Hi there, GD Mum, nice to hear from you again, and your not joking when you say a bad start to the year - the poor things!
Honestly, I am not sure why she should be so subdued and I really think you should talk to the vet about it as it may even be a side effect from the meds she is on and would be a good idea to mention to him and see what he thinks, and also to check if she can have same exercise etc as before.
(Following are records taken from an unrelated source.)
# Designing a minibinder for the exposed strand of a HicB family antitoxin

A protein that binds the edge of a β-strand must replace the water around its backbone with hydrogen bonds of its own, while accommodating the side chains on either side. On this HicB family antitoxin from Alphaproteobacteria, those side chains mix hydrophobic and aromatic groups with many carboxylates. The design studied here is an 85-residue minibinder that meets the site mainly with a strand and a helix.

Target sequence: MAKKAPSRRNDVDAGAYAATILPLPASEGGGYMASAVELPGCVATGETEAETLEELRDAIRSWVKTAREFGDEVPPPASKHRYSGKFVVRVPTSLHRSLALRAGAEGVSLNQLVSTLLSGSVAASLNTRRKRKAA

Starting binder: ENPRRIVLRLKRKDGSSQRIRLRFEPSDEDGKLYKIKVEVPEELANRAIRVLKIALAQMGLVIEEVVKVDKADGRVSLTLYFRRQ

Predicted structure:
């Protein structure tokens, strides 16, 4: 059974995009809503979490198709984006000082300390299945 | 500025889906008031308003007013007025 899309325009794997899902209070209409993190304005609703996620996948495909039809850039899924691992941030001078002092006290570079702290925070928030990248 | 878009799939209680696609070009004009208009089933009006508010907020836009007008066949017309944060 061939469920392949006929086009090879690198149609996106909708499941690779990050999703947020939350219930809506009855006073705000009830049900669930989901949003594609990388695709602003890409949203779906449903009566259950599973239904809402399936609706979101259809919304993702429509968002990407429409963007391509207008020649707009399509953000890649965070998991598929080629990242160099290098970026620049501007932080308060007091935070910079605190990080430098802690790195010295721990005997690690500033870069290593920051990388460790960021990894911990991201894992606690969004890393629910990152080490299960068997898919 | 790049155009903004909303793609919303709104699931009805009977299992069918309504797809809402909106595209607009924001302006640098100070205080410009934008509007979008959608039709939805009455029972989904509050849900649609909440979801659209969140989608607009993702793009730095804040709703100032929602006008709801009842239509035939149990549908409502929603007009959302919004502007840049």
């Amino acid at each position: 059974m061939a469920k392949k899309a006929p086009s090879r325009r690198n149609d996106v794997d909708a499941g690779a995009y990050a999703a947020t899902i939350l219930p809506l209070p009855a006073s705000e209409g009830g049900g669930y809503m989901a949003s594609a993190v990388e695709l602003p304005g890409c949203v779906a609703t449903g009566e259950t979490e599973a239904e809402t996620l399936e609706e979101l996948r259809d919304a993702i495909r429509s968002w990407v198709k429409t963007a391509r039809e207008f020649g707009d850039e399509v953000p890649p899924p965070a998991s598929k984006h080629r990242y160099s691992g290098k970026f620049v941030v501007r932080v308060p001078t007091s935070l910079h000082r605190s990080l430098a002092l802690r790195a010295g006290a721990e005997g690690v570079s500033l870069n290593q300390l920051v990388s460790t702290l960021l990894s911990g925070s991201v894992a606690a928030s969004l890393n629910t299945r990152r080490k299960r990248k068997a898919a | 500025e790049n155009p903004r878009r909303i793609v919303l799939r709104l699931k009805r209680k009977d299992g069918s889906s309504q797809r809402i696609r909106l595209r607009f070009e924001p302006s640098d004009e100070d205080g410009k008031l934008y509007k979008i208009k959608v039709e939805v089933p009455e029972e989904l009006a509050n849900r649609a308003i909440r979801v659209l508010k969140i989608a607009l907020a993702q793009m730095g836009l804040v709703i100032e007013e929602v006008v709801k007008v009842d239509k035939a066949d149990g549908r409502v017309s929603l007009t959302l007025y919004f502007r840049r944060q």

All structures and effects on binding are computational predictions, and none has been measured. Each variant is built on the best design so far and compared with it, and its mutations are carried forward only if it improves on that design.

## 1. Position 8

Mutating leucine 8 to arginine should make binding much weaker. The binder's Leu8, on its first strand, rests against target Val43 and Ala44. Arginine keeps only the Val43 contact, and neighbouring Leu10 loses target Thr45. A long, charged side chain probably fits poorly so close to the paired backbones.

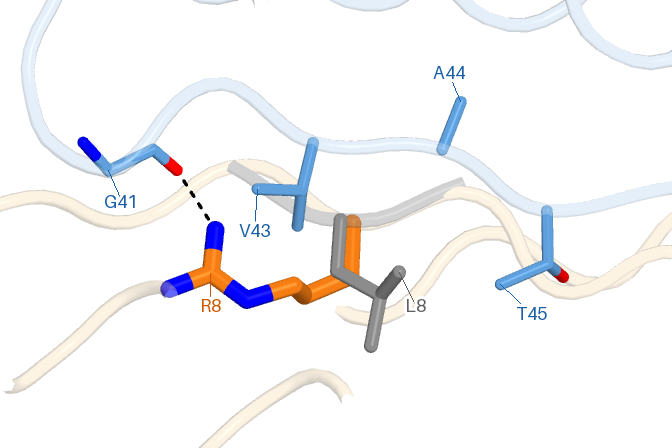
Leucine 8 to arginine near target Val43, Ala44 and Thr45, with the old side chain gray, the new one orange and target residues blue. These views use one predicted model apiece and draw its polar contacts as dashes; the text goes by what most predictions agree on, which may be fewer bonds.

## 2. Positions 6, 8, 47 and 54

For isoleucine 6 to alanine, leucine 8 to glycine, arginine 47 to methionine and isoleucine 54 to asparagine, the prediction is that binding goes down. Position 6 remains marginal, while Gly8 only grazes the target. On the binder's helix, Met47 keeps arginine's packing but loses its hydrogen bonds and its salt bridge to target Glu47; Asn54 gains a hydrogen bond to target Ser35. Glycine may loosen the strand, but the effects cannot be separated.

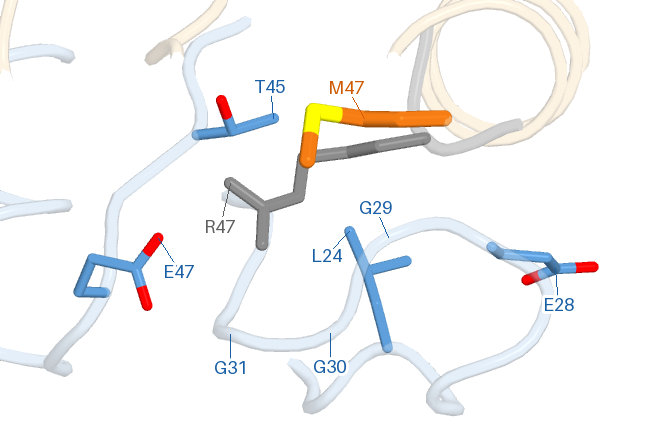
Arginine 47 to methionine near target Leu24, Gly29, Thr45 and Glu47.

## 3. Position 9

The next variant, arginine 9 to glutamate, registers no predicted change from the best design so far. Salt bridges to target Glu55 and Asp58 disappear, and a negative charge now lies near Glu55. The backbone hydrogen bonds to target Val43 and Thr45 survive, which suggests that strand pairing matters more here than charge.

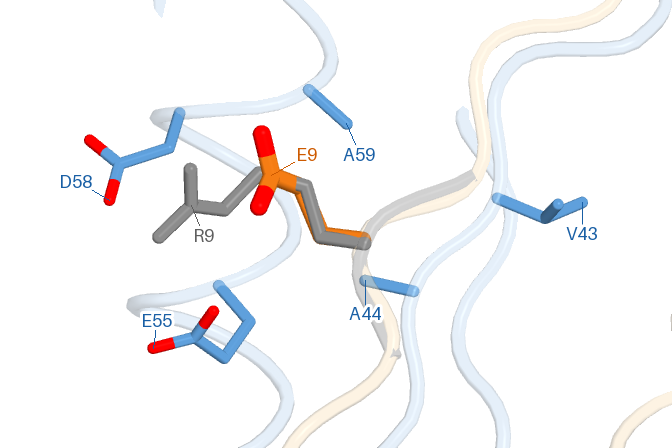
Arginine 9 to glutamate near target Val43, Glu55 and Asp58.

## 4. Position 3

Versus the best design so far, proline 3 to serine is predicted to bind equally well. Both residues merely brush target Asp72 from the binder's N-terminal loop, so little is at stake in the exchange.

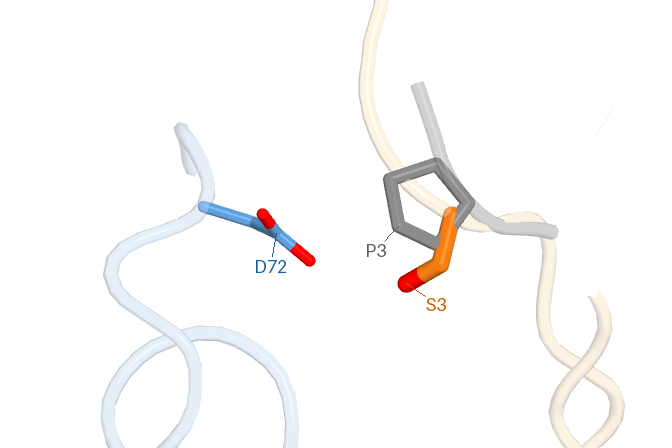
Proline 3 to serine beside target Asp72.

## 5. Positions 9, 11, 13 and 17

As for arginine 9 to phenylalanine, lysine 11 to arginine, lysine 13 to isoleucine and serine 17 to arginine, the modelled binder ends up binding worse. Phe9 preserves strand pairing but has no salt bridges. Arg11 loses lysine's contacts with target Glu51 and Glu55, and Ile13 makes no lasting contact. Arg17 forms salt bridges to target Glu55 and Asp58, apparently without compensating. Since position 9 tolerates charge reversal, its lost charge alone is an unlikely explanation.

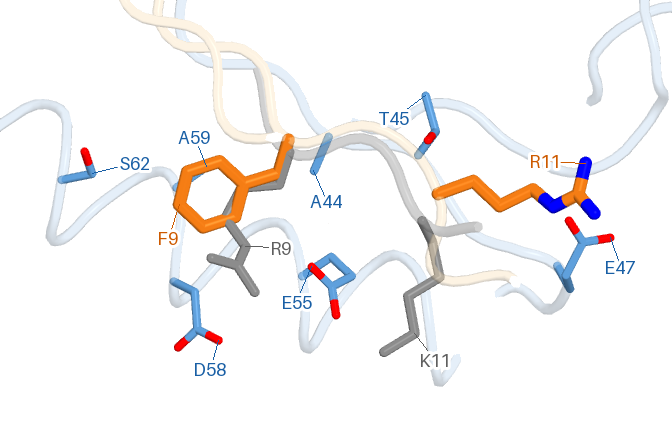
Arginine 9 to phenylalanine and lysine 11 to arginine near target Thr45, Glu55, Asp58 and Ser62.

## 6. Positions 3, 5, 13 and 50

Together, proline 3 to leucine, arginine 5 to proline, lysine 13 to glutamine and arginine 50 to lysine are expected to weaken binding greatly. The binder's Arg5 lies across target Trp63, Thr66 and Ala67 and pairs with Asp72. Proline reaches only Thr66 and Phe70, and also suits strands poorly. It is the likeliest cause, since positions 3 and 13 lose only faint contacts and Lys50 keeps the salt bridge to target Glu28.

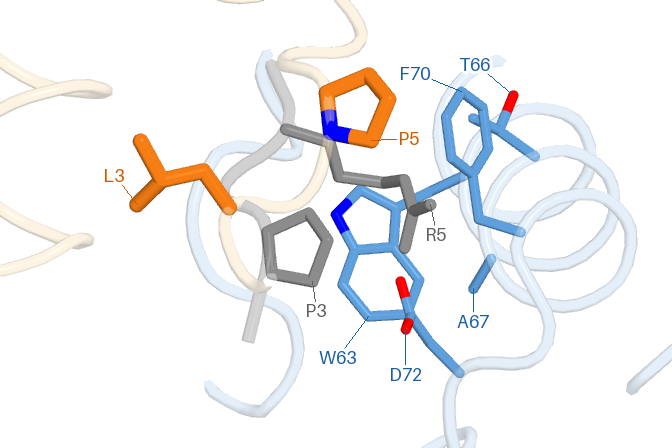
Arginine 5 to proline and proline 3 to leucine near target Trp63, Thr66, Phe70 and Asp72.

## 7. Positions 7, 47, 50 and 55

There could also be an element of stress in which case some TTouch would help. I would try and get her back to life as it was before - dont 'pander' to her (will make her more insecure, but rather get her doing activities which she really enjoyed before the incident, such as playing with ball, walks etc.With walks, look for locations you dont normally visit, which may stimulate her. I do find that if a dog is a bit 'depressed', to engage in the activities it really enjoys helps, and perhaps a visit to a dog park/location may assist.